Analyses were performed to assess whether the use of chemotherapeutic agents or regimens against colorectal cancer (CRC) differed among countries, especially the United States (USA), the European Union (EU) and Japan.Methods
The data source for this study was the IMS Health, Oncology Analyzer™. We utilized data on the use of anticancer drugs and follow-up information for patients with CRC from April 2006 to March 2007, collected from the USA, the EU (G5: France, Germany, Italy, Spain and the UK) and Japan. A total of 102 502 patients were enrolled.Results
Wide differences were found in the actual regimens adopted by each region and nation. In other words, the concept of oncologist-related variability in chemotherapy for CRC was clearly seen. Factors such as a nation's historical characteristics and the healthcare policies of respective governments, including drug approval and cost-effectiveness, also appeared to have roles.
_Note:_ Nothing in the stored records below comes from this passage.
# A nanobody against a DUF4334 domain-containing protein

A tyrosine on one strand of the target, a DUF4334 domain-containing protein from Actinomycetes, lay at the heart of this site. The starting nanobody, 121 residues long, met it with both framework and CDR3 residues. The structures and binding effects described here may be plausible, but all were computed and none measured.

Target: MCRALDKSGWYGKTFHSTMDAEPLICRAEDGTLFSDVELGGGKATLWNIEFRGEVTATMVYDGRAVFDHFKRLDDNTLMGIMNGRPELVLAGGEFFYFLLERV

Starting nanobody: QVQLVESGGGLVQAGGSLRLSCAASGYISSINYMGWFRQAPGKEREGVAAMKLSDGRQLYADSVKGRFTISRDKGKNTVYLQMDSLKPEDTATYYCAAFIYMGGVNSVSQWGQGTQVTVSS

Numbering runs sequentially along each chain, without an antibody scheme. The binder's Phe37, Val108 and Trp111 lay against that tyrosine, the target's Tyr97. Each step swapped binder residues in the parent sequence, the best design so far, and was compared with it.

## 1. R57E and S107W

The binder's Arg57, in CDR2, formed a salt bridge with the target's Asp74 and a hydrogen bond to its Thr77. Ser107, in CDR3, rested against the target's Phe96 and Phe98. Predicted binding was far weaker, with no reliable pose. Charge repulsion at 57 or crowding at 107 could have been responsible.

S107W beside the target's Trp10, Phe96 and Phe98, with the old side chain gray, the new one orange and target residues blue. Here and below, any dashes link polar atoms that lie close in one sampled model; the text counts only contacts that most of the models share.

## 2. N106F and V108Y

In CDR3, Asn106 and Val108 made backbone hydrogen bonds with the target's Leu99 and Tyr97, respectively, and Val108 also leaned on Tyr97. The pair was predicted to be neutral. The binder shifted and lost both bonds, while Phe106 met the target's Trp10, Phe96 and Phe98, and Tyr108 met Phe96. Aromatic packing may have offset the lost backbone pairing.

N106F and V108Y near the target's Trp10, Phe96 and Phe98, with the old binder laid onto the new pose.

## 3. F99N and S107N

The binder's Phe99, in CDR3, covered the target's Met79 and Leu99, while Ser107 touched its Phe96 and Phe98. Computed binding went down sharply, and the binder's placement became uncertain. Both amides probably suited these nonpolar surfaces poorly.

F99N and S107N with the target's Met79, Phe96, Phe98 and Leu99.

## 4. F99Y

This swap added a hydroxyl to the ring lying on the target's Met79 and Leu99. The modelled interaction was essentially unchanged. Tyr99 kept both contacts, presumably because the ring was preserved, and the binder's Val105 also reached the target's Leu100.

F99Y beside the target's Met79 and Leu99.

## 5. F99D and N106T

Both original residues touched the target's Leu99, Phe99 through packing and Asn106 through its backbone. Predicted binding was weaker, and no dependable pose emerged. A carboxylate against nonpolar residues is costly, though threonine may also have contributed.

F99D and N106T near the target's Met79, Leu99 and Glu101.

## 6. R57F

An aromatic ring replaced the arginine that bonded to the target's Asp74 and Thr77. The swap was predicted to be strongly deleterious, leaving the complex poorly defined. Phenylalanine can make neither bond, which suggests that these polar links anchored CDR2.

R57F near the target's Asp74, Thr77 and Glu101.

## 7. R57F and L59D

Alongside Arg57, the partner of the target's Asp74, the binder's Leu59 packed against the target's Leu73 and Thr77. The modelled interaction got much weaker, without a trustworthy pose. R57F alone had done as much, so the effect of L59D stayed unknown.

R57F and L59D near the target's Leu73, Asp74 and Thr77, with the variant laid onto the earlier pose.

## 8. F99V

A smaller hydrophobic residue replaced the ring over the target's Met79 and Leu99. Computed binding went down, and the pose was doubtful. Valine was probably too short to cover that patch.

However, comparisons of 5-year relative survival rates from population-based cancer registries in the USA, the EU and Japan showed that survival rates for CRC in the three regions did not differ widely, despite differences in the actual use of medical therapy. This may suggest that regional usage trends for anticancer regimens were optimal, although the application of chemotherapy was not the intentional standardization.Conclusions
Global information exchanges regarding oncologist-related factors along with global evidence could result in patient survival being prolonged by the establishment of intentional standardized treatments suited for regional characteristics.